# WORK REQUEST
The required output is the exact run of lines in the listing below from the line holding "Trial 1 made" through the line holding "Trial 3 combined", with no pictures.

# ENTRIES PROVIDED
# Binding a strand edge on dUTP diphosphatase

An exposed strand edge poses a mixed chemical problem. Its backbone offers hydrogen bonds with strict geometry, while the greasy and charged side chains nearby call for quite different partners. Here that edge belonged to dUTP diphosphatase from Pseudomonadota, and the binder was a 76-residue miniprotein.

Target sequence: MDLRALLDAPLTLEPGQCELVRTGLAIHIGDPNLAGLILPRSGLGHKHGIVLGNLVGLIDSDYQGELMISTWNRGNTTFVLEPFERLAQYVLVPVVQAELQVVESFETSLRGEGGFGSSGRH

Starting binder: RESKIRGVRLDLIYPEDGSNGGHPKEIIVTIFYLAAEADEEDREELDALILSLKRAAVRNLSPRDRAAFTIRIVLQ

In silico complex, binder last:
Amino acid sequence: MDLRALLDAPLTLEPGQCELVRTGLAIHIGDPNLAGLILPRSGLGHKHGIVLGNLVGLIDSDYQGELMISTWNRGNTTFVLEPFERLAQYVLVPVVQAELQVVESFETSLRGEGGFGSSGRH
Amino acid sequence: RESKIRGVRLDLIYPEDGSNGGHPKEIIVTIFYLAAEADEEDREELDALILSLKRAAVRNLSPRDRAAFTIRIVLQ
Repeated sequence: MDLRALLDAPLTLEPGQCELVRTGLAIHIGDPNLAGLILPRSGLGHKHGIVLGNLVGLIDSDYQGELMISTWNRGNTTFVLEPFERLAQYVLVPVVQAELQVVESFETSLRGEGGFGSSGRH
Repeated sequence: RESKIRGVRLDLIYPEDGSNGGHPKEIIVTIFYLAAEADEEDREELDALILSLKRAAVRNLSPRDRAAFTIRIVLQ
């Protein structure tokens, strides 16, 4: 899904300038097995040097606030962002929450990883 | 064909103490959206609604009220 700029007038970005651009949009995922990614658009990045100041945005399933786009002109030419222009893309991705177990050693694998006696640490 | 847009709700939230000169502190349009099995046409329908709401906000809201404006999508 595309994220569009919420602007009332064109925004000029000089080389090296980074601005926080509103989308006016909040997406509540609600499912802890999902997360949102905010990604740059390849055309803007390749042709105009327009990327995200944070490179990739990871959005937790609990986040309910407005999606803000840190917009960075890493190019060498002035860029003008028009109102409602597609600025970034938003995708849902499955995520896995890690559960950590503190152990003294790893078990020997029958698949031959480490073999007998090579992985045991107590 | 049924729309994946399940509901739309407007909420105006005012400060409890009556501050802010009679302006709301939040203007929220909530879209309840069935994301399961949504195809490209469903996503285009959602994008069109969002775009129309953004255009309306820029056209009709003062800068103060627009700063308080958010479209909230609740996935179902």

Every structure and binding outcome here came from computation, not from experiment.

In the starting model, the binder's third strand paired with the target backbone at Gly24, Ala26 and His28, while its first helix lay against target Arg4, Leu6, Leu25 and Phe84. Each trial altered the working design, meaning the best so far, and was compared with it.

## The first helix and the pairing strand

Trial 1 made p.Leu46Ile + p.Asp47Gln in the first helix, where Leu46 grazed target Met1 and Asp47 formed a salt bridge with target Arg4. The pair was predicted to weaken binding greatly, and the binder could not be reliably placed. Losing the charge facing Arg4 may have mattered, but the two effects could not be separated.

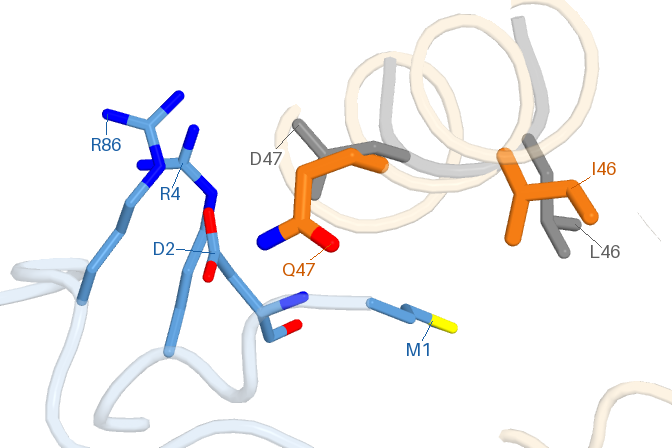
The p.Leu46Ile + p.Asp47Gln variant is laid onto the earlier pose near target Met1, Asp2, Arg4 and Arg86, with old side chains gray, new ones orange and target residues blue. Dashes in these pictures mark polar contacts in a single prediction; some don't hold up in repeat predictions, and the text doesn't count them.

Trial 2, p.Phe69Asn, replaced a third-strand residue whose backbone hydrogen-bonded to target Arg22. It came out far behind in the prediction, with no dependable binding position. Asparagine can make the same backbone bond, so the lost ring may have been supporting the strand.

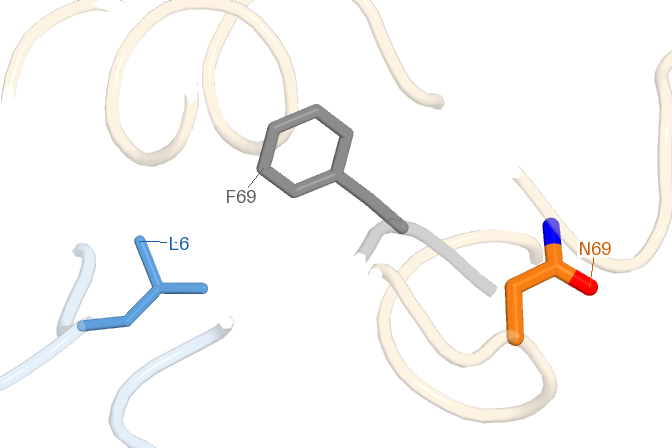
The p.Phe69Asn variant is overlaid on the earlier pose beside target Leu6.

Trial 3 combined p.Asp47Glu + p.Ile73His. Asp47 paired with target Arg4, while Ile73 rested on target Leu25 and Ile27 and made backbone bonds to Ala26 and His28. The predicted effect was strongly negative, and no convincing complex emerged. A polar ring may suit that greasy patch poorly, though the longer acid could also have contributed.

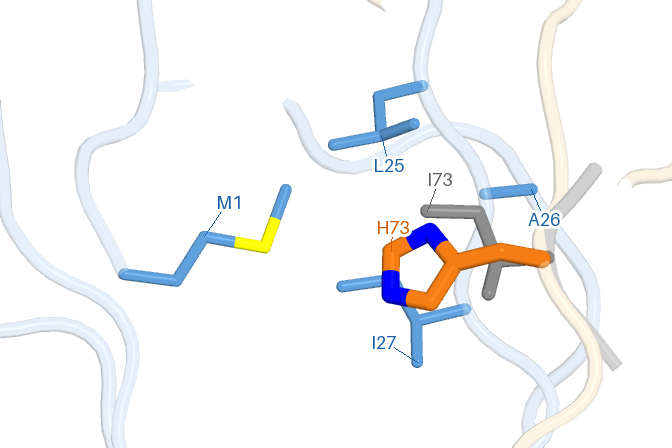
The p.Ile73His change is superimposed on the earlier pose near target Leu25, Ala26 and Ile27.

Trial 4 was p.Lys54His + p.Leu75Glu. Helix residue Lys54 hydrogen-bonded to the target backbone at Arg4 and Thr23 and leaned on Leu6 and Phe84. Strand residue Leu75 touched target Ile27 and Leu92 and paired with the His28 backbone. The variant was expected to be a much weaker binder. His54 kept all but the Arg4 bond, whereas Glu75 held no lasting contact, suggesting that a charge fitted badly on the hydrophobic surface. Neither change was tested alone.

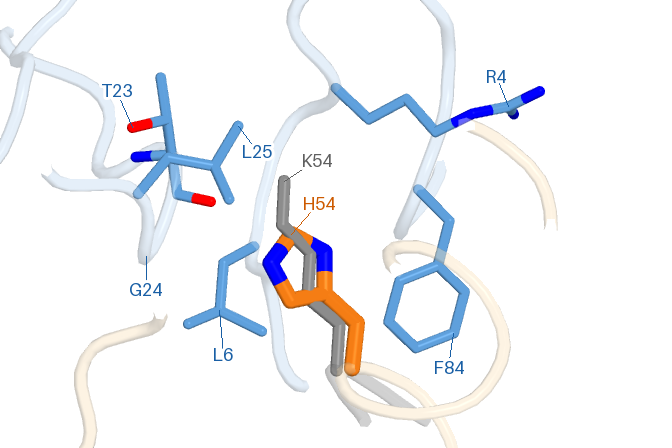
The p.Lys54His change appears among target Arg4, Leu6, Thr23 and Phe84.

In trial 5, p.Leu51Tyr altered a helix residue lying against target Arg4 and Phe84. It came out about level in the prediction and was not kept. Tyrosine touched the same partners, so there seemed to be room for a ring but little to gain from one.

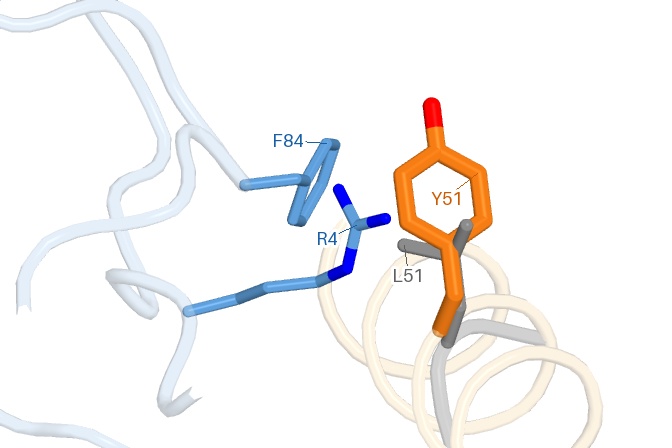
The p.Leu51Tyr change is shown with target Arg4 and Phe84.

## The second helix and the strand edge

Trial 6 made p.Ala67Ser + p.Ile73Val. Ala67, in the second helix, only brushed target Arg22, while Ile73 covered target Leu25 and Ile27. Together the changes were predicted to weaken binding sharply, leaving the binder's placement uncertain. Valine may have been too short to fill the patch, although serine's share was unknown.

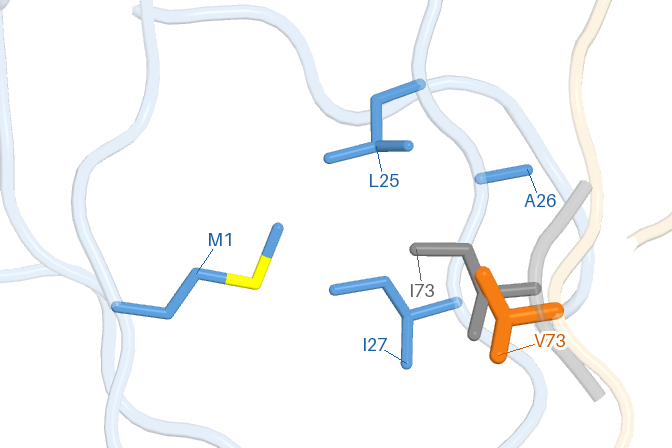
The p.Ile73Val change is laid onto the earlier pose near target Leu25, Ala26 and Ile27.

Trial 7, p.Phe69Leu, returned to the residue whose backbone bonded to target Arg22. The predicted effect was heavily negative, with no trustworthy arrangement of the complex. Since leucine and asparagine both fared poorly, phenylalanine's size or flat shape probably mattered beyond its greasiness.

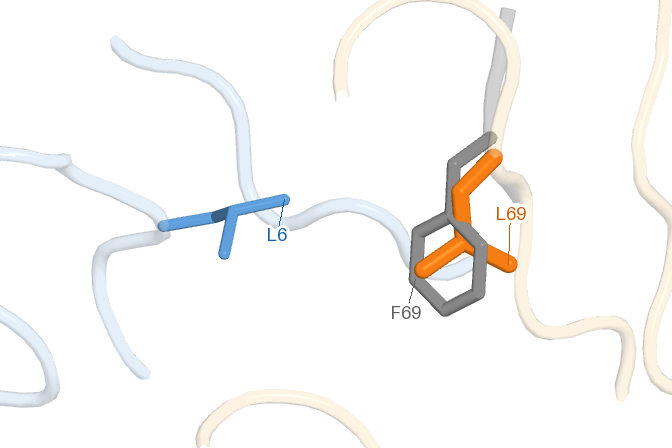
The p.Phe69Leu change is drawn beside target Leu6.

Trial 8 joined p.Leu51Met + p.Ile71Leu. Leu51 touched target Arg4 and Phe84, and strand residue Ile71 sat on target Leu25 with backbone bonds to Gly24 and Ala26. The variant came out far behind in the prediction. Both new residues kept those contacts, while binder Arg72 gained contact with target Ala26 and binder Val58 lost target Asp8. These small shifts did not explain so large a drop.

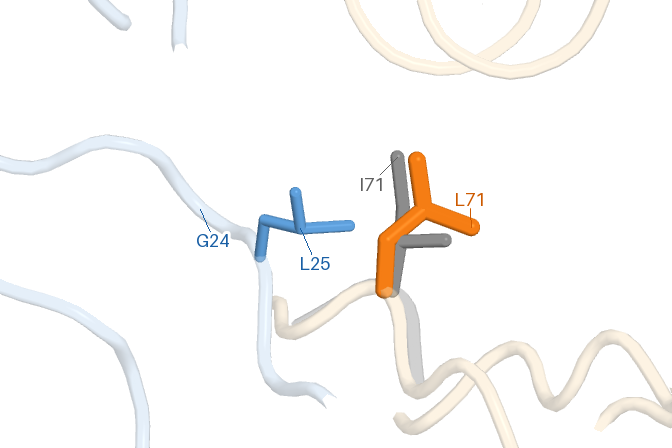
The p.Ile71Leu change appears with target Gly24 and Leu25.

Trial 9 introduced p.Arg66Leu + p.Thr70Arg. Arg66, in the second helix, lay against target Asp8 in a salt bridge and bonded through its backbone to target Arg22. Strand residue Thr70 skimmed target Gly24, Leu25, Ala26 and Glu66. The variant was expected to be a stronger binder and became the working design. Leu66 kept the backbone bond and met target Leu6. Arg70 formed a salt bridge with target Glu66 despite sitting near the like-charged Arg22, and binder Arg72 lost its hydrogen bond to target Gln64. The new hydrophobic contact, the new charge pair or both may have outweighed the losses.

# RESPONSE BELOW
Trial 1 made p.Leu46Ile + p.Asp47Gln in the first helix, where Leu46 grazed target Met1 and Asp47 formed a salt bridge with target Arg4. The pair was predicted to weaken binding greatly, and the binder could not be reliably placed. Losing the charge facing Arg4 may have mattered, but the two effects could not be separated.

The p.Leu46Ile + p.Asp47Gln variant is laid onto the earlier pose near target Met1, Asp2, Arg4 and Arg86, with old side chains gray, new ones orange and target residues blue. Dashes in these pictures mark polar contacts in a single prediction; some don't hold up in repeat predictions, and the text doesn't count them.

Trial 2, p.Phe69Asn, replaced a third-strand residue whose backbone hydrogen-bonded to target Arg22. It came out far behind in the prediction, with no dependable binding position. Asparagine can make the same backbone bond, so the lost ring may have been supporting the strand.

The p.Phe69Asn variant is overlaid on the earlier pose beside target Leu6.

Trial 3 combined p.Asp47Glu + p.Ile73His. Asp47 paired with target Arg4, while Ile73 rested on target Leu25 and Ile27 and made backbone bonds to Ala26 and His28. The predicted effect was strongly negative, and no convincing complex emerged. A polar ring may suit that greasy patch poorly, though the longer acid could also have contributed.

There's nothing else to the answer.